━━━ Given data

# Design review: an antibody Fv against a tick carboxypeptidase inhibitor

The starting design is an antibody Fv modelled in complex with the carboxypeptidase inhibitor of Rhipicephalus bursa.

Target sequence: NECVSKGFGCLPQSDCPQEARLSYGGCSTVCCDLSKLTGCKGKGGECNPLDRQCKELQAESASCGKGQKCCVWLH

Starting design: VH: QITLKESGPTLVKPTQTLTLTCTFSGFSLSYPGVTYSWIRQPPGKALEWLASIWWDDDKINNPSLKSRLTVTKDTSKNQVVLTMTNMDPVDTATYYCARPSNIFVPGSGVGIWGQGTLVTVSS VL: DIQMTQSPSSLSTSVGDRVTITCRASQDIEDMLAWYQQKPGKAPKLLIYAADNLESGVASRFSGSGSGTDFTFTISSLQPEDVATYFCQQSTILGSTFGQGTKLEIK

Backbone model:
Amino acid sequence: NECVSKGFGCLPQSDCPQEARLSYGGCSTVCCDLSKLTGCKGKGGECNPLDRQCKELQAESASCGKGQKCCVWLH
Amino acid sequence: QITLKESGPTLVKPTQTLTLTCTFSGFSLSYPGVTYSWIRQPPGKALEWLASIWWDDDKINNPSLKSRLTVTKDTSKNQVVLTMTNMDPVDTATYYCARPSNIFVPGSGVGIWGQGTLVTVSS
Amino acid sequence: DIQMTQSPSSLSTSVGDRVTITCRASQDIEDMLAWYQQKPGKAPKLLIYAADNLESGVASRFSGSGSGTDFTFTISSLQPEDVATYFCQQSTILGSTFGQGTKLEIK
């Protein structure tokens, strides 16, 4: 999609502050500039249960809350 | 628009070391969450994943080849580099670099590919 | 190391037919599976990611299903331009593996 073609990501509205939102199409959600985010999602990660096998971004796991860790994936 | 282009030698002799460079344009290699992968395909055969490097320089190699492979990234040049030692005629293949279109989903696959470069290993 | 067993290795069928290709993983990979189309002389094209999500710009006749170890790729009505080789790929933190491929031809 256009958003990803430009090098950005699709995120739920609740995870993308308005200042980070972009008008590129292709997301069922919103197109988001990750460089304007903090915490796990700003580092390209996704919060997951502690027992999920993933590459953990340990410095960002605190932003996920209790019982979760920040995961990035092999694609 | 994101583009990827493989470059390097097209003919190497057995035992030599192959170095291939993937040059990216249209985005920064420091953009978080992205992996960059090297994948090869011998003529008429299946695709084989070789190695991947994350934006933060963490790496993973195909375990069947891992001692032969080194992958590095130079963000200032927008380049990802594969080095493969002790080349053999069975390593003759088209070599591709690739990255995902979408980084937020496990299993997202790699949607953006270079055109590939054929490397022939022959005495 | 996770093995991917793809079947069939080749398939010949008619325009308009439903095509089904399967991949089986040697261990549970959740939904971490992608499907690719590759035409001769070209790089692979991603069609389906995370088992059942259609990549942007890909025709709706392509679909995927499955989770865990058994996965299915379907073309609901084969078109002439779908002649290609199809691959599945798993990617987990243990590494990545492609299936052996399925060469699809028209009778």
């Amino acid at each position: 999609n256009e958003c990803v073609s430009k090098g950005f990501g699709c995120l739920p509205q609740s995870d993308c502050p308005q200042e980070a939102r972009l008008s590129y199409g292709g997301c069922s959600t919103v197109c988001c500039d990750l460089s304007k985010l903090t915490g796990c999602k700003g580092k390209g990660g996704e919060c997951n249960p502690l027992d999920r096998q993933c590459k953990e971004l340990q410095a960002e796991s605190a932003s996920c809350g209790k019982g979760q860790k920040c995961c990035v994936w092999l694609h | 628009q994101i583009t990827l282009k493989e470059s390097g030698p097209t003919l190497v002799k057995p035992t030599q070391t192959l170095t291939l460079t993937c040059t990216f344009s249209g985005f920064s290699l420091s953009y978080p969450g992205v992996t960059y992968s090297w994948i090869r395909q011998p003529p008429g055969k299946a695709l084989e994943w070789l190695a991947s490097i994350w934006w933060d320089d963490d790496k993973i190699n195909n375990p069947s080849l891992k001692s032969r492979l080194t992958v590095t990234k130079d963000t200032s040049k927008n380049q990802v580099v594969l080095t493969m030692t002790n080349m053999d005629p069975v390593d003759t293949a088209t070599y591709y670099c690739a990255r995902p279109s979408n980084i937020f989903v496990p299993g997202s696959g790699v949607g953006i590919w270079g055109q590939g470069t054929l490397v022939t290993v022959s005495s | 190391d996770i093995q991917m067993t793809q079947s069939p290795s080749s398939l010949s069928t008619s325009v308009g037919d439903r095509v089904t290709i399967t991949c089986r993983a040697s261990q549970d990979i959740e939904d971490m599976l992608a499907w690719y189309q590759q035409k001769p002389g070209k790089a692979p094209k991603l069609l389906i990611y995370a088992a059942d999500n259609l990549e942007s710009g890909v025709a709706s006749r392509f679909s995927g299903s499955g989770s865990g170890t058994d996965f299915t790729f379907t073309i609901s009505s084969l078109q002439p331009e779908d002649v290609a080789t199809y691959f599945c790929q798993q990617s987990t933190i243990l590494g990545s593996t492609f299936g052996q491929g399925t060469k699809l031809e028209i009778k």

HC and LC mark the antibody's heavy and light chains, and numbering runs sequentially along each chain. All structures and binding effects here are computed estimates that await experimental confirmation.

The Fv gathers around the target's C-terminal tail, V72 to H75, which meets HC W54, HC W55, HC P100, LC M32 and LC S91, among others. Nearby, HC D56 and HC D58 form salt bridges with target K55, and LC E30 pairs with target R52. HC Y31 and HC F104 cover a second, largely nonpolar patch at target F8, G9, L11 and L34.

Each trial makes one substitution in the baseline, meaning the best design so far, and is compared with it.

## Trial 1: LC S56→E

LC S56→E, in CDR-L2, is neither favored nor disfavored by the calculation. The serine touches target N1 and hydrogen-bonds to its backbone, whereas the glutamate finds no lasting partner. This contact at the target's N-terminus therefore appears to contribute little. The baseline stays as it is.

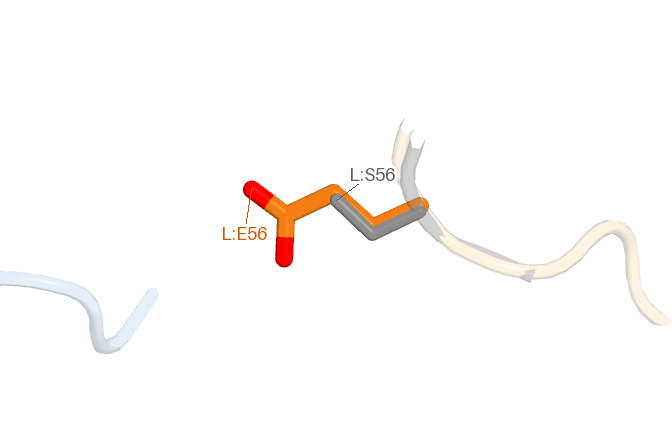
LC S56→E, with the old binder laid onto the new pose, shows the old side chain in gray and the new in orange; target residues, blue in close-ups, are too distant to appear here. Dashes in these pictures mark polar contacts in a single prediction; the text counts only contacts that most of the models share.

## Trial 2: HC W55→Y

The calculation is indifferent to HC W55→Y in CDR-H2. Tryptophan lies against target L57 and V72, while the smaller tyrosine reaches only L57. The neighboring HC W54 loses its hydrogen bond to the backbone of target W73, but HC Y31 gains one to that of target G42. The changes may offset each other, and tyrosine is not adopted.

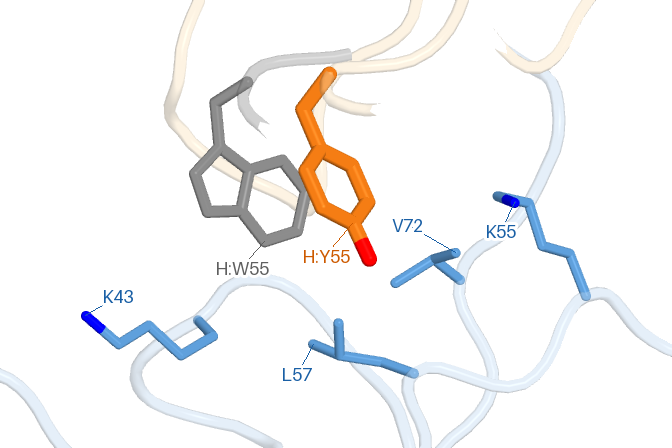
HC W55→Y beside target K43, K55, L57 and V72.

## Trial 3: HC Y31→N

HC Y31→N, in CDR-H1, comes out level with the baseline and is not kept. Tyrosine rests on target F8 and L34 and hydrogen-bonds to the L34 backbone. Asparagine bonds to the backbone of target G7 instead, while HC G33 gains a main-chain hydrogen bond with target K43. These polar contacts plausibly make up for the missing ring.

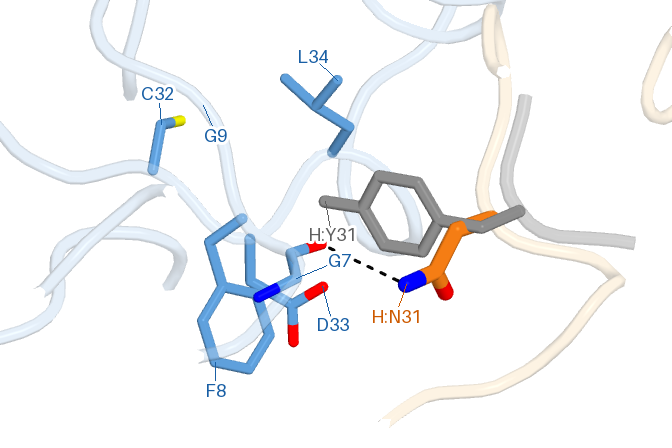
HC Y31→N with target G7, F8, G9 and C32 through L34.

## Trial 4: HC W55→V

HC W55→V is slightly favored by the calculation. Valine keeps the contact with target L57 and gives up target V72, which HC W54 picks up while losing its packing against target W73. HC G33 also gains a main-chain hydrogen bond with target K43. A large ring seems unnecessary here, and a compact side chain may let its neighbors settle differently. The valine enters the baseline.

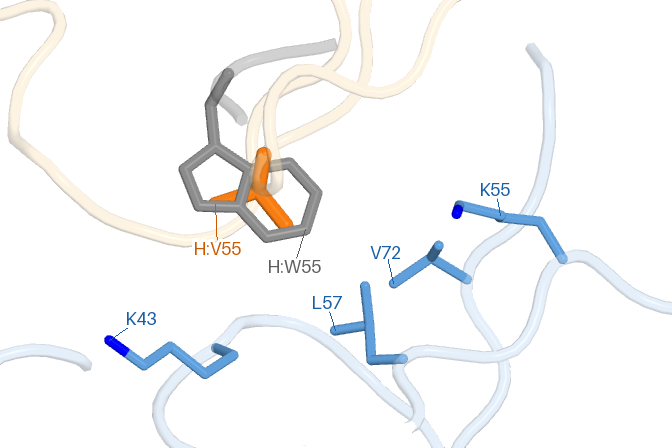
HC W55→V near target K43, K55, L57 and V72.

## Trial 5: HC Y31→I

━━━━━━

Goal of the exercise: Copy only the lines running from the one that holds "## Trial 1: LC S56→E" through the last line of the data, and include both of those lines. Do not copy any pictures.

Written answer:
## Trial 1: LC S56→E

LC S56→E, in CDR-L2, is neither favored nor disfavored by the calculation. The serine touches target N1 and hydrogen-bonds to its backbone, whereas the glutamate finds no lasting partner. This contact at the target's N-terminus therefore appears to contribute little. The baseline stays as it is.

LC S56→E, with the old binder laid onto the new pose, shows the old side chain in gray and the new in orange; target residues, blue in close-ups, are too distant to appear here. Dashes in these pictures mark polar contacts in a single prediction; the text counts only contacts that most of the models share.

## Trial 2: HC W55→Y

The calculation is indifferent to HC W55→Y in CDR-H2. Tryptophan lies against target L57 and V72, while the smaller tyrosine reaches only L57. The neighboring HC W54 loses its hydrogen bond to the backbone of target W73, but HC Y31 gains one to that of target G42. The changes may offset each other, and tyrosine is not adopted.

HC W55→Y beside target K43, K55, L57 and V72.

## Trial 3: HC Y31→N

HC Y31→N, in CDR-H1, comes out level with the baseline and is not kept. Tyrosine rests on target F8 and L34 and hydrogen-bonds to the L34 backbone. Asparagine bonds to the backbone of target G7 instead, while HC G33 gains a main-chain hydrogen bond with target K43. These polar contacts plausibly make up for the missing ring.

HC Y31→N with target G7, F8, G9 and C32 through L34.

## Trial 4: HC W55→V

HC W55→V is slightly favored by the calculation. Valine keeps the contact with target L57 and gives up target V72, which HC W54 picks up while losing its packing against target W73. HC G33 also gains a main-chain hydrogen bond with target K43. A large ring seems unnecessary here, and a compact side chain may let its neighbors settle differently. The valine enters the baseline.

HC W55→V near target K43, K55, L57 and V72.

## Trial 5: HC Y31→I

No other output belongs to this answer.